很多天以后,广州三元里世康大街出现了一个新疆妓女,她是那条街上最老最丑的娼妓。她坐在发廊的玻璃门之内,象是安静的空气,静悄悄的培养着下身的金针菇。她不笑,因为门牙掉了两颗,即使是白天,她也给人带来夜晚的气息。这个尚未染上梅毒的女人对每一个路过的人招手,她特别钟情老年人,她勾手指,抛媚眼,甚至掀起裙子,然而生意还是惨淡。没过多久,她交不起房租和当地小痞子收的保护费,只好浓妆艳抹走上街头。这个站在路灯下打哈欠的女人,在夜晚她可以做为城市的夜景,正如乌云也是天空的一部分。
第三十一章 丐帮
在广州的车站、码头、广场、地铁通道、人行天桥,有那么一群人,不管夏天还是冬天,老是躺在水泥地上,身上盖着一条破毯子,自己的胳膊就是枕头,站起来时,头从一个窟窿里钻出来,那毯子也就成了衣服。
他们还有一顶帽子或者一个破茶缸用来乞讨。
曾有个过路的小女孩在一个冬天对此产生疑问,她问妈妈,“这些人不冷吗? ”
妈妈说,“他们是乞丐。”
小女孩说,“乞丐是什么? ”
妈妈说,“就是要饭的,要钱的,叫花子。”
小女孩说,“他们为什么当叫花子啊? ”
妈妈说,“因为他们穷,没钱。”
小女孩说,“他们为什么穷啊?”
妈妈不说话了,不知道该怎么回答。
小女孩又说,“他们的家在哪?”
沉默……
没有任何一个城市会禁止乞讨。救助站只起到两种作用:收容和遣送。
每当城市有什么重大活动时,诸如领导视察、外商投资、创建文明城市等等,城管就会把这些乞丐、神经病、垃圾桶里拣东西吃的流浪者——把这些影响市容的家伙们全部抓起来,如果救助站塞不下,那么就会把他们塞上大卡车,趁着夜色,遣送到另一个城市。

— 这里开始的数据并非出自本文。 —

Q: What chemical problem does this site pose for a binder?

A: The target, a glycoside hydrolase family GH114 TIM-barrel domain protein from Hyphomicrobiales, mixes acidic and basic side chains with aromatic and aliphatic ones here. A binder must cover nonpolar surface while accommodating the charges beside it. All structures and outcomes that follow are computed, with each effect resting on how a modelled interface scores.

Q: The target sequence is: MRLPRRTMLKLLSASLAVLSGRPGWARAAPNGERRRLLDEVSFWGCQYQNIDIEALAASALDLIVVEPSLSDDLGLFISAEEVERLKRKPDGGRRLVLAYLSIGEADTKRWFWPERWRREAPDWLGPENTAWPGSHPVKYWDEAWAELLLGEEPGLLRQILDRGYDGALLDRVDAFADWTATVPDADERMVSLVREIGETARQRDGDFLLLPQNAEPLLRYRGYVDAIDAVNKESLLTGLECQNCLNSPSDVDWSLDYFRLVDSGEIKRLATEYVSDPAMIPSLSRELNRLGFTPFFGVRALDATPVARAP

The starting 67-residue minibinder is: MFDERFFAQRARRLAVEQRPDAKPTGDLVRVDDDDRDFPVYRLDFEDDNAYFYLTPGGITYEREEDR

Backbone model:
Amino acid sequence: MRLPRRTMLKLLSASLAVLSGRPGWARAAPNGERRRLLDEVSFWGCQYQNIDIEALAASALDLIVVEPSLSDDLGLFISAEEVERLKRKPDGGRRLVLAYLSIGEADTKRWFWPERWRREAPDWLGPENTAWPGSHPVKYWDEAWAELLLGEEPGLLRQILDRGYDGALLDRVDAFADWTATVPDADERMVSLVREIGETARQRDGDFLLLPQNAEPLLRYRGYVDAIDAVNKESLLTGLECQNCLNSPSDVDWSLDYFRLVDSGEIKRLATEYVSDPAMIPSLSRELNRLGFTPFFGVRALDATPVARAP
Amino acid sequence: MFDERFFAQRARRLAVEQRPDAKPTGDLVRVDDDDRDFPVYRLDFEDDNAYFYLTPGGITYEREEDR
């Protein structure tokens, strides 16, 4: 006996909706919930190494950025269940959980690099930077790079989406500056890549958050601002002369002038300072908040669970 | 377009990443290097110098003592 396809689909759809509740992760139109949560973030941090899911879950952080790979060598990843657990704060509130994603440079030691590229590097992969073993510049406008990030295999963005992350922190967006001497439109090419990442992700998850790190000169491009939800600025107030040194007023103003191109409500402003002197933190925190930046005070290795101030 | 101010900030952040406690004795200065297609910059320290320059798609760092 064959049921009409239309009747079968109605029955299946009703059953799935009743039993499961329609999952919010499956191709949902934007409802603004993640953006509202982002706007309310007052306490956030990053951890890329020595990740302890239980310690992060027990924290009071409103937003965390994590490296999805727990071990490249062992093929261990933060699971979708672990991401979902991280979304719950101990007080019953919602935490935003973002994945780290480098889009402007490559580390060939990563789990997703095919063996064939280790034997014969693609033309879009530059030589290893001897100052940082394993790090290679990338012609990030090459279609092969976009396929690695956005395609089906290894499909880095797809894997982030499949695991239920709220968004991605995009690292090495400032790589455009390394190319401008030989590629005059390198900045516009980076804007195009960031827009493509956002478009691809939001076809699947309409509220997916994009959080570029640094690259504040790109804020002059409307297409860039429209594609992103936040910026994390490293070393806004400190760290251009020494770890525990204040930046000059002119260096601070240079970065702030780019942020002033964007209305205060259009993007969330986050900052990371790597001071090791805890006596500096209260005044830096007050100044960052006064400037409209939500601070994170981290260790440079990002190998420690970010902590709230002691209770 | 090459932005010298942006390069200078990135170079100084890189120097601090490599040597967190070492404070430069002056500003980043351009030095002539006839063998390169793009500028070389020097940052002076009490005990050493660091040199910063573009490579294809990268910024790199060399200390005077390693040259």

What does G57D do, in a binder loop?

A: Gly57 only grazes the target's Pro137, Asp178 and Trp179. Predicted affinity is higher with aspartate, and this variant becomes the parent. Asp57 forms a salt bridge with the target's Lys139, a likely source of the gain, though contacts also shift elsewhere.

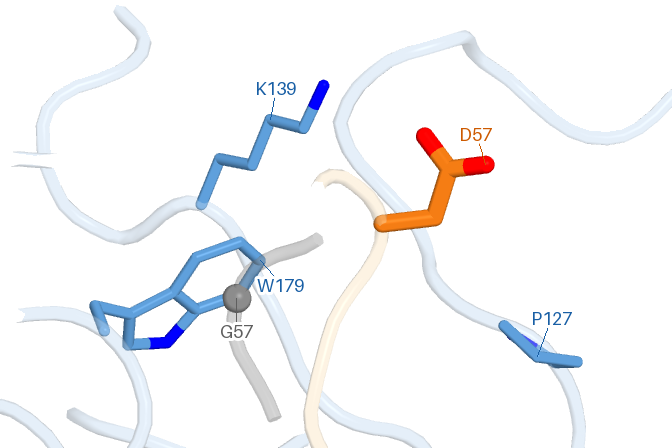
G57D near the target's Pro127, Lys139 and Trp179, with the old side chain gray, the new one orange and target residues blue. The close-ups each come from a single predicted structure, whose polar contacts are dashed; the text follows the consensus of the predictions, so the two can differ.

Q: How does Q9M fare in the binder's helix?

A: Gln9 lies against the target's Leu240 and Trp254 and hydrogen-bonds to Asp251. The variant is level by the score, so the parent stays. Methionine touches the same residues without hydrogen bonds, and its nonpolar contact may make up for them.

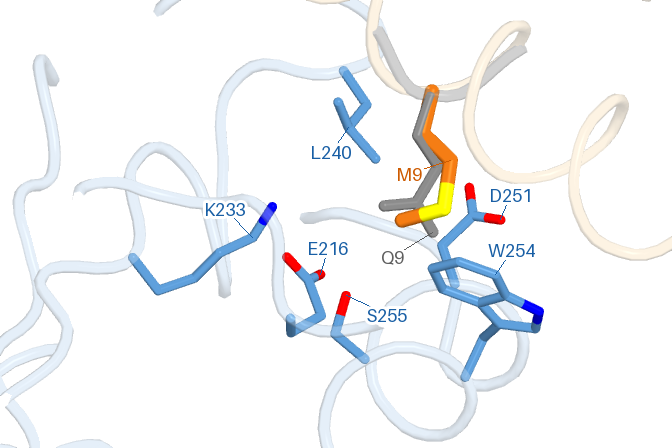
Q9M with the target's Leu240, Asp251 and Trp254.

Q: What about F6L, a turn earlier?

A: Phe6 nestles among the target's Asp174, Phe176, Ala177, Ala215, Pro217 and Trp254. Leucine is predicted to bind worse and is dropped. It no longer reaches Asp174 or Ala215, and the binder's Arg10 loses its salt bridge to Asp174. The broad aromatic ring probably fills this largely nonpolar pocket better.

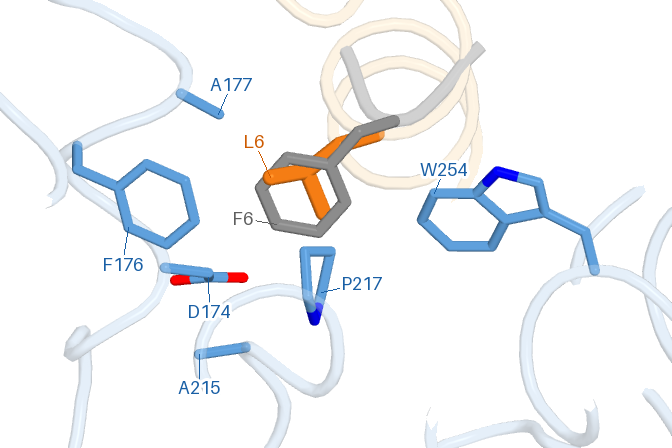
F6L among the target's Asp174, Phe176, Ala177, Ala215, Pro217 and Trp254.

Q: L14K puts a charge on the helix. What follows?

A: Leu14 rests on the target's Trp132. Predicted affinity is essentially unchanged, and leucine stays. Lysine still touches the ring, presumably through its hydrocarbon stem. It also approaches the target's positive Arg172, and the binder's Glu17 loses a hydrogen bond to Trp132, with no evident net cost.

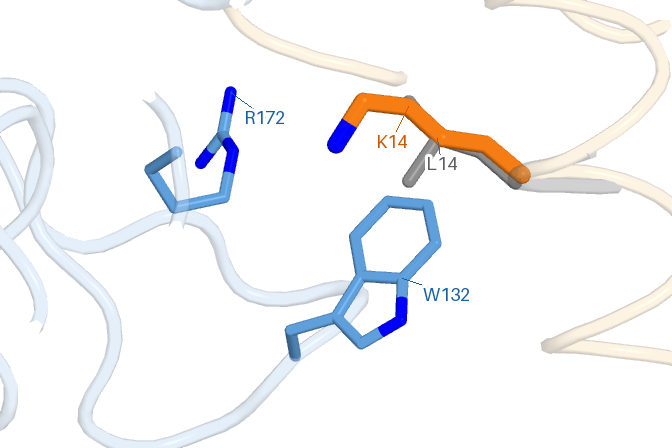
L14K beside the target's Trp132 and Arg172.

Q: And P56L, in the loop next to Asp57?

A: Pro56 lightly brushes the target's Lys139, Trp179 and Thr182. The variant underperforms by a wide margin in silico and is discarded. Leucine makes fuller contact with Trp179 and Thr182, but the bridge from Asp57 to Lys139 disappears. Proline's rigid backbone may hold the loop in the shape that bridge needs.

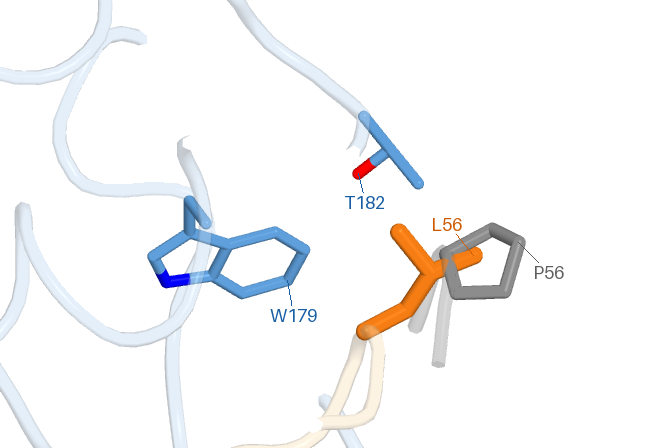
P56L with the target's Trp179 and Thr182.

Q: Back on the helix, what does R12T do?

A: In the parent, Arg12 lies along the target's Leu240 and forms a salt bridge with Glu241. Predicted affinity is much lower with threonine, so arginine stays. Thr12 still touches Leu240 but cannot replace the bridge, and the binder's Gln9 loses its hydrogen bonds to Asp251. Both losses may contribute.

当然,另一个城市也是这样做的,过不了多久,那些熟悉的小黑脸依然回到我们身边,等着下一次免费的旅行。
一个下夜班的纺织女工曾经看见过一个惊恐的画面,在她回家的路口,出现了二十多个黑衣人,他们姿态怪异,有的躺着睡觉,有的坐在地上不停的摇头,有的站着看着天空发呆,有的念念有词,有的大喊大叫,全都是破衣烂衫,臭不可闻。
在文明下面,社会的土壤下面,还有另外一个世界。
有位76岁的老人扮为乞丐,卧底行乞两月,自费万余元,揭开残害胁迫流浪儿童行乞的重重黑幕,他撰写的调查笔记,被国家领导人长篇批示。这位值得尊敬的老人是在深圳居住的北京离休老干部曹大澄。
在他的调查笔记中可以看到乞丐已经职业化,组织化,集团化,带有黑社会色彩,他们按籍贯聚集在一起,划地为牢,如果有人侵犯了自己的地盘,那么就会爆发群殴事件。
每个城市都有着城中村,低矮的房屋,破败的街道,到处是垃圾,走进去,会看到几个又瘦又脏的小孩子用树枝敲打着一个瓦罐,离开的时候,那些孩子还在敲着。
广州粤溪新村,棠下村,租住着大量的乞丐,这样的乞丐村在武汉贺家墩有一个,在北京南站附近的东庄还有一个。
这是一个唾弃不到的角落,污秽在这里汇集,渣滓在这里沉淀,让我们跳进这个粪池,走进这些人的灵魂深处。各种臭味混合在一起,眼前恍惚,只能看见光怪陆离的黑暗景象,有的象人,有的不成人形。他们群体性的蠕动,汇聚成一个怪物:丐帮。
他们也是社会秩序上的一环。
当乞讨不再是因为贫穷而是因为懒惰,当乞讨成为一种职业,任何逻辑到了这里也就成了乱麻,自尊在这里没有立足之地。他们聚在一起也有些光,在两次欺骗之间的间歇,这么多从未流过泪的眼珠子,闪烁着贪婪也闪烁着对生活的向往。白天敷上自做的烂疮去要钱,晚上摇身变成劫匪去抢钱。污水流进流出,这些四肢健全的寄生虫从阴暗的巢穴走向城市的大街小巷。蛔虫也可以变成蟒蛇,它所吞噬掉的东西比我们想象的还要多。不断的有人堕落到这群体里来,以别人的同情和怜悯为生活来源,以懒惰为起点,以愚昧为终点。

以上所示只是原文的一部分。